Stored entries:
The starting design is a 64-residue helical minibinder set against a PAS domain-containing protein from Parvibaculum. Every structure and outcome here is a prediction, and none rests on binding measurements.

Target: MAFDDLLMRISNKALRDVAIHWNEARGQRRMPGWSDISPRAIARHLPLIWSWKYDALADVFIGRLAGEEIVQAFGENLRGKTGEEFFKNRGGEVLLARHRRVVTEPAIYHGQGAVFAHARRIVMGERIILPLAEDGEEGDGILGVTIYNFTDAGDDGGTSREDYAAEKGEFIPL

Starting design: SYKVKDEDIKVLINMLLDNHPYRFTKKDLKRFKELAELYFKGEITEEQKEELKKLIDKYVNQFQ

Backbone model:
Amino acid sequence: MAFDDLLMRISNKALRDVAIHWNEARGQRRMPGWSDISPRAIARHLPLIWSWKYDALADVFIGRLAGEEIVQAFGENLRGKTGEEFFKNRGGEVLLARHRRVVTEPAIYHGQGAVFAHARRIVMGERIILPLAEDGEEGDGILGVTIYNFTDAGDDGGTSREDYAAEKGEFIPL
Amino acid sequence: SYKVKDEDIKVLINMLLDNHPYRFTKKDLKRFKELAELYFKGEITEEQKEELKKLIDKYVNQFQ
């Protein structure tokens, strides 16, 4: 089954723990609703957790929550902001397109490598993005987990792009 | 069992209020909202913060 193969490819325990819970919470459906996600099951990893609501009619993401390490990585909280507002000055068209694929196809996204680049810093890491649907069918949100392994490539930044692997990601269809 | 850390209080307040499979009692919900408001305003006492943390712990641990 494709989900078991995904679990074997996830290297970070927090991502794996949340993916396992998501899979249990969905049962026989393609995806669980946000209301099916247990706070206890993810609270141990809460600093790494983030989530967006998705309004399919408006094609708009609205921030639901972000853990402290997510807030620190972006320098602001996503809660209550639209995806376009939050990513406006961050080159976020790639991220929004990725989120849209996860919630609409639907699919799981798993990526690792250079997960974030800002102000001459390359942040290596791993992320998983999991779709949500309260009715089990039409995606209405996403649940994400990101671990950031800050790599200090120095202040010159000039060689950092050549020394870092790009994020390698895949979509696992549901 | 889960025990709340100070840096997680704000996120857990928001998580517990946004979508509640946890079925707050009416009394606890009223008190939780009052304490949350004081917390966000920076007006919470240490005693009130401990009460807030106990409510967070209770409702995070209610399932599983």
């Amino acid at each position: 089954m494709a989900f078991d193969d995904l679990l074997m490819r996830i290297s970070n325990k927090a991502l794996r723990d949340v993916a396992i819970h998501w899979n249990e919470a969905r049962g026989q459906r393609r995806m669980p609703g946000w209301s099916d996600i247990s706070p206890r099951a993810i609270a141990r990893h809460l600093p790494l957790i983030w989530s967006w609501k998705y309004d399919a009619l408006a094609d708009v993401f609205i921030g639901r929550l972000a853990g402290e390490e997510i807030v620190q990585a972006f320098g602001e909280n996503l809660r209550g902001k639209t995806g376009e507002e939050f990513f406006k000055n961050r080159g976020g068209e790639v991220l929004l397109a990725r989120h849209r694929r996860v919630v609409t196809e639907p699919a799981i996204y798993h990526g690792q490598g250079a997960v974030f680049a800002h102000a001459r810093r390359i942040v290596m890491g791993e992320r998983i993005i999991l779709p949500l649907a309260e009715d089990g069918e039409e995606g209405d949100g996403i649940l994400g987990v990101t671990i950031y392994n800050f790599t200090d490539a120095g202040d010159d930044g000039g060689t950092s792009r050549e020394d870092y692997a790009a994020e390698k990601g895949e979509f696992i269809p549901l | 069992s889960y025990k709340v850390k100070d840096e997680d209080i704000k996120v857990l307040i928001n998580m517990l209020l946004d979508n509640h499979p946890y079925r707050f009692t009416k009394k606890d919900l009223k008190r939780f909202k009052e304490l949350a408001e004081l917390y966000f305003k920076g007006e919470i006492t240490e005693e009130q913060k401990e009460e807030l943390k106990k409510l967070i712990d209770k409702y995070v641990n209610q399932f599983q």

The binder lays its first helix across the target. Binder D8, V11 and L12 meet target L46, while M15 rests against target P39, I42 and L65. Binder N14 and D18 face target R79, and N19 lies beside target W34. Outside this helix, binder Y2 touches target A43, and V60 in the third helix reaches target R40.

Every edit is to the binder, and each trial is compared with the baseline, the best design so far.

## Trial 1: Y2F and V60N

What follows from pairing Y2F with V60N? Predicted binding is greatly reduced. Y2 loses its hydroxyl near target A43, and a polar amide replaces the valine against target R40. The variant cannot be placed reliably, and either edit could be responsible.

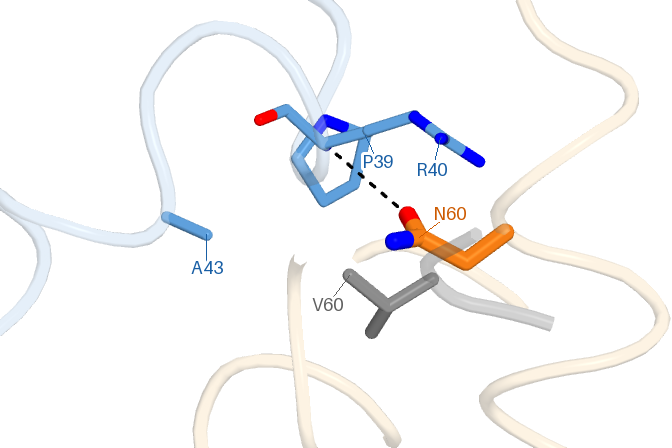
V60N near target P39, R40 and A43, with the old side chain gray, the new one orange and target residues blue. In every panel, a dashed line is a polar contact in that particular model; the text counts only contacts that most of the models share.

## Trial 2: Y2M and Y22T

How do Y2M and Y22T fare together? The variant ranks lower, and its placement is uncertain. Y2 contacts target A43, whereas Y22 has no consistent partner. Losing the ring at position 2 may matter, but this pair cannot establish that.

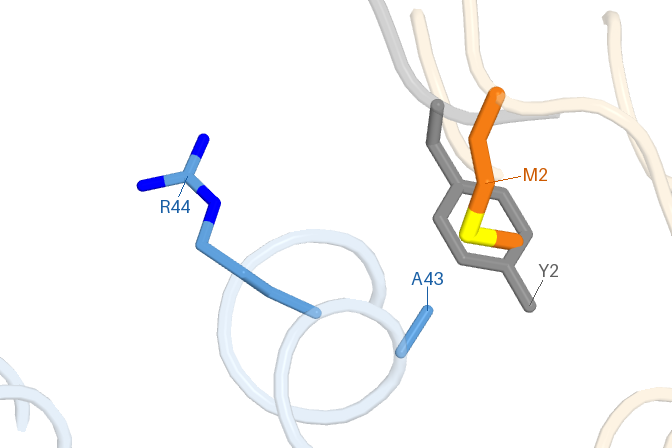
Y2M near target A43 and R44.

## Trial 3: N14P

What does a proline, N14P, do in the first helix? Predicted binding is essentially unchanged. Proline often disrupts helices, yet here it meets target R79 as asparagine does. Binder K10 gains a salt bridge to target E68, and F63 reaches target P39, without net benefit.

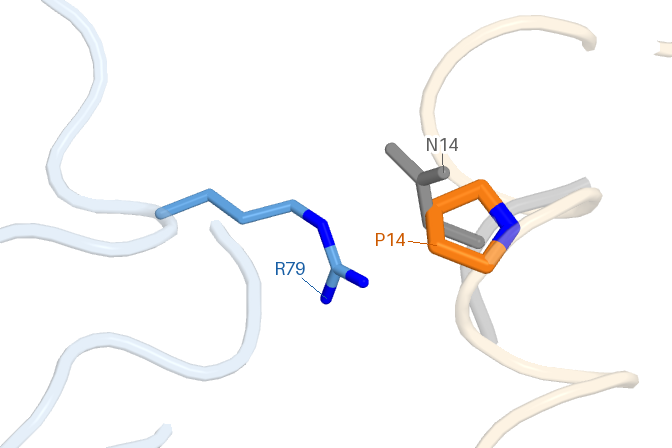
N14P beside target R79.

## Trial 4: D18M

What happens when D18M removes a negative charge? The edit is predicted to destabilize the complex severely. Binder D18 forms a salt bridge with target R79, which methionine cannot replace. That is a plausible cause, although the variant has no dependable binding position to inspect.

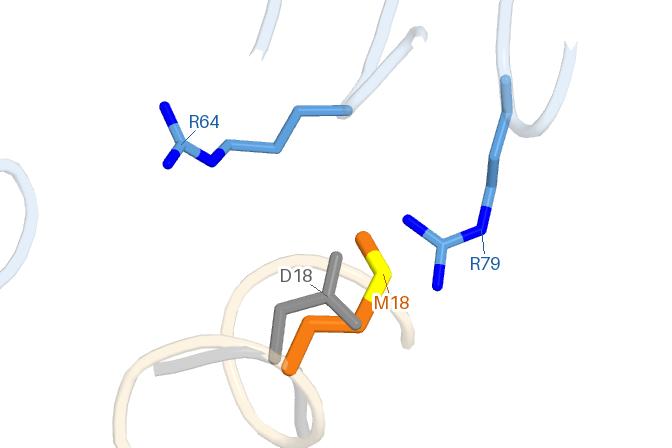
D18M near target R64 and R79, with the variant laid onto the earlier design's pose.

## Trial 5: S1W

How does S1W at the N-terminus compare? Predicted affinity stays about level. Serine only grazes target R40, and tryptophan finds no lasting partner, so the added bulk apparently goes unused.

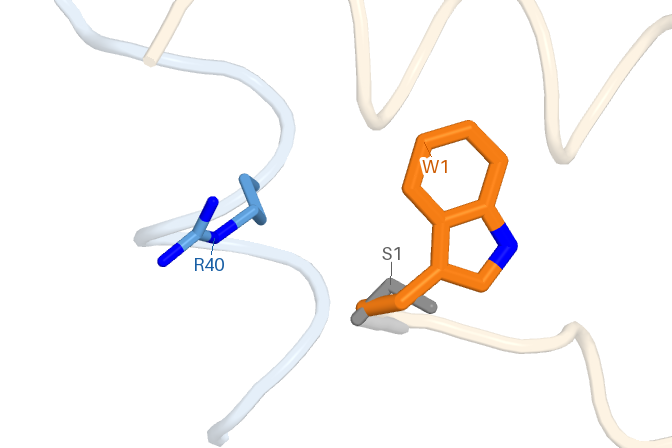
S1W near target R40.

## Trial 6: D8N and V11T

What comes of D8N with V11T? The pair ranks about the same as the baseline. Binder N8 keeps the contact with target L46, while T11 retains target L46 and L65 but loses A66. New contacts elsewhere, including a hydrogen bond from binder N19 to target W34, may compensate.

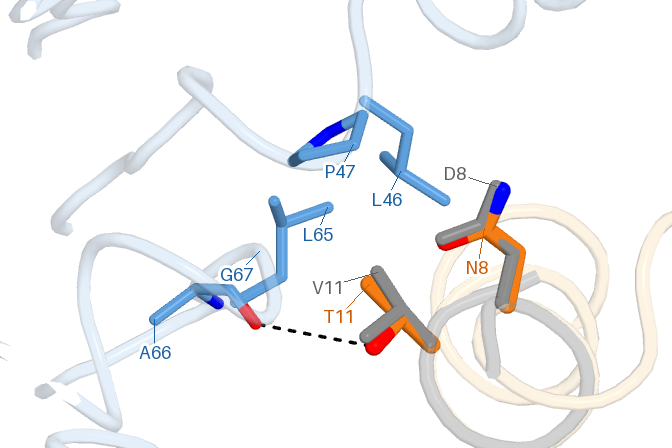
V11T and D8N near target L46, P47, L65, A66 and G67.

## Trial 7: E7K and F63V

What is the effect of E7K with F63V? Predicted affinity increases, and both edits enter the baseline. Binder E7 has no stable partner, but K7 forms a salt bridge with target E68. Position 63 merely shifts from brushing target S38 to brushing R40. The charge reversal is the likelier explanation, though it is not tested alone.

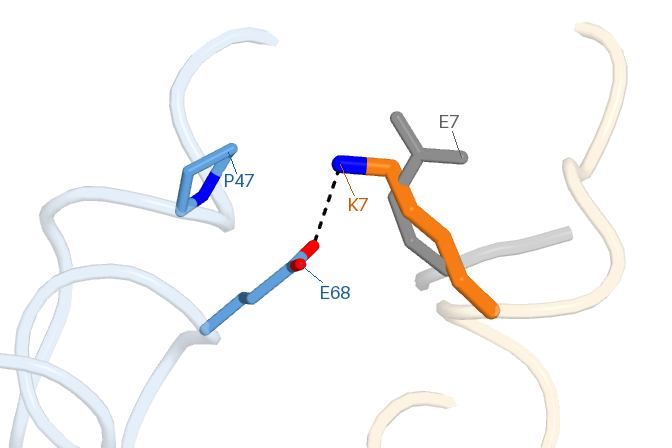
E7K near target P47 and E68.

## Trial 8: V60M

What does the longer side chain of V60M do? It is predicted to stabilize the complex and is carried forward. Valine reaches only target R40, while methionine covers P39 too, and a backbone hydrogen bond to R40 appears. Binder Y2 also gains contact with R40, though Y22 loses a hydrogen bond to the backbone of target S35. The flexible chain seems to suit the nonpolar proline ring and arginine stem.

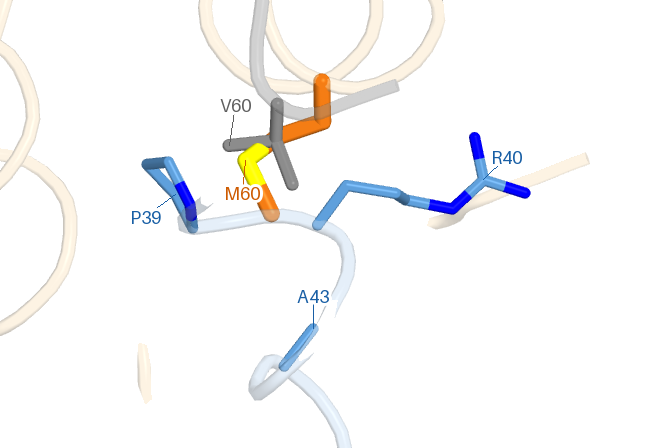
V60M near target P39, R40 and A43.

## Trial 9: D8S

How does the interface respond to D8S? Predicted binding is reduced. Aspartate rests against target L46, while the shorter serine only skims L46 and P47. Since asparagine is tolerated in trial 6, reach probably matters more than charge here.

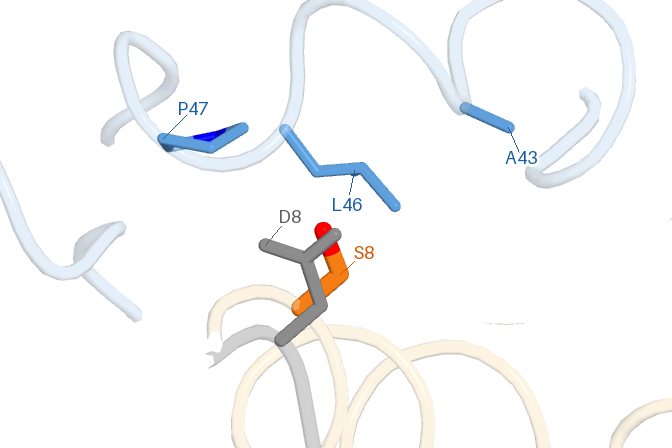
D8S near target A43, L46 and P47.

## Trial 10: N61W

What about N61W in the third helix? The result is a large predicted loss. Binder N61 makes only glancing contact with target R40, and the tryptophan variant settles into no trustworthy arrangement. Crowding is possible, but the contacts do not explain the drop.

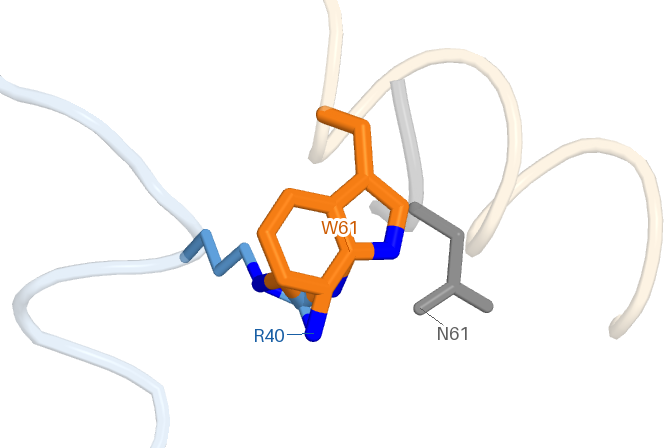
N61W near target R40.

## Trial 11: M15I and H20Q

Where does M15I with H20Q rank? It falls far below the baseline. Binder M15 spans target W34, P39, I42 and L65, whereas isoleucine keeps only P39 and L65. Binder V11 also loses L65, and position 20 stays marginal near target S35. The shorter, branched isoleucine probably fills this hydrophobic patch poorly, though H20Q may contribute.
* * *
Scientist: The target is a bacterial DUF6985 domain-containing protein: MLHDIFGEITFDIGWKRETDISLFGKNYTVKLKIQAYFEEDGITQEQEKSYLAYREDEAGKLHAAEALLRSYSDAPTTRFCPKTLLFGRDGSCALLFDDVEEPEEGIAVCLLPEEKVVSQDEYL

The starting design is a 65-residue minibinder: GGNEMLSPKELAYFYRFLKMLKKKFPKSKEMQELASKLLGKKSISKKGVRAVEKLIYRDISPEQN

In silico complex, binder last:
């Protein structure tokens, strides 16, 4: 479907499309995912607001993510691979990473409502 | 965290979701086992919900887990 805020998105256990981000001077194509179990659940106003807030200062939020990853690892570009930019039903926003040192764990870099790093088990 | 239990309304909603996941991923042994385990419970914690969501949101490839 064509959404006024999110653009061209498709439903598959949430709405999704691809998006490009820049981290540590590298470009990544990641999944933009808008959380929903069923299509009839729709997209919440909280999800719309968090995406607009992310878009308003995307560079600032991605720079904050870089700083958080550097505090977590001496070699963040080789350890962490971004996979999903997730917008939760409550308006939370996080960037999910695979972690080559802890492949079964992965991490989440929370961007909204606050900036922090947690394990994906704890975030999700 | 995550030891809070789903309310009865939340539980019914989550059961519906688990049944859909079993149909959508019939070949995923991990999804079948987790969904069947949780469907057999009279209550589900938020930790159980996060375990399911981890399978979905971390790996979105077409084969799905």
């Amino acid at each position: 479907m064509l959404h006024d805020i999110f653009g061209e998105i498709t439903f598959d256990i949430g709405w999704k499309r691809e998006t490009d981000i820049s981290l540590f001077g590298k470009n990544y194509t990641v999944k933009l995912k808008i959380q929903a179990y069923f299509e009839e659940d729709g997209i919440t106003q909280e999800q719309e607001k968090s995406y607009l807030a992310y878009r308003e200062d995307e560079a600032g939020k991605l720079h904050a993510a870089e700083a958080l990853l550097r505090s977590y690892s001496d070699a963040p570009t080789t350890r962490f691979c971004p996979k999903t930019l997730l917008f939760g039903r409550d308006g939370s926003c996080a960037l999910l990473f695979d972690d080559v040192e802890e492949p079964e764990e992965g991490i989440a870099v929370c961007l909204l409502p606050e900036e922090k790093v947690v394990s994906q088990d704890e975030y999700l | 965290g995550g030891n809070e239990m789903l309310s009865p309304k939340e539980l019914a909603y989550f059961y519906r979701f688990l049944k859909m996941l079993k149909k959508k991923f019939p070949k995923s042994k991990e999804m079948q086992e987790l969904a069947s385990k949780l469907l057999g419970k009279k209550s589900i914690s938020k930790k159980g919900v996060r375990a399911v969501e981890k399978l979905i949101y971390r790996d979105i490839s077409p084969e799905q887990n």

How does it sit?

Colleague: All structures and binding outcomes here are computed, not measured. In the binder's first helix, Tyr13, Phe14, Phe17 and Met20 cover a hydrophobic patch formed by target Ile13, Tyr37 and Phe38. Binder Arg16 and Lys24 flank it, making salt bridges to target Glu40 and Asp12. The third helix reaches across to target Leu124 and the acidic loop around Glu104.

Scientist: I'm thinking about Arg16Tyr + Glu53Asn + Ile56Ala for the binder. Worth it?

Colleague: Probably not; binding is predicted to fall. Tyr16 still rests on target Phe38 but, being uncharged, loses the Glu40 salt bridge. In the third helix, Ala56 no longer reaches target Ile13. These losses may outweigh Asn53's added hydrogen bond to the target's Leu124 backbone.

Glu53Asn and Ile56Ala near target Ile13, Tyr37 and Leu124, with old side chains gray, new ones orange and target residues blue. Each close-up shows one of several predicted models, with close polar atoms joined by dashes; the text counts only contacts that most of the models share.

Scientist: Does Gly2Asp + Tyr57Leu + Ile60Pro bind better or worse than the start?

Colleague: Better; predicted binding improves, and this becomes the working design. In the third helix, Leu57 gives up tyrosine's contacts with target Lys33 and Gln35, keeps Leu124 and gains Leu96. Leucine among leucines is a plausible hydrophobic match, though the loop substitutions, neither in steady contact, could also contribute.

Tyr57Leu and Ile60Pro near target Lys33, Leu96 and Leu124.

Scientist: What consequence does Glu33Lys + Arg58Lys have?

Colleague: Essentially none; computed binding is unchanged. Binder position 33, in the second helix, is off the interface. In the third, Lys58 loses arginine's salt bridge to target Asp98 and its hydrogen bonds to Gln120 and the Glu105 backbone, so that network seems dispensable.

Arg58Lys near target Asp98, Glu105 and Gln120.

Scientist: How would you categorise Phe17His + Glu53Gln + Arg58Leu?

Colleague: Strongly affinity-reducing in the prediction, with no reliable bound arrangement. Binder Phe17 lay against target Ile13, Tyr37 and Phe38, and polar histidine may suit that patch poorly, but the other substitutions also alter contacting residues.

YOUR INSTRUCTIONS
Across the entries above, tally the lines that contain the string "containing" and give that figure alone.

YOUR RESPONSE
2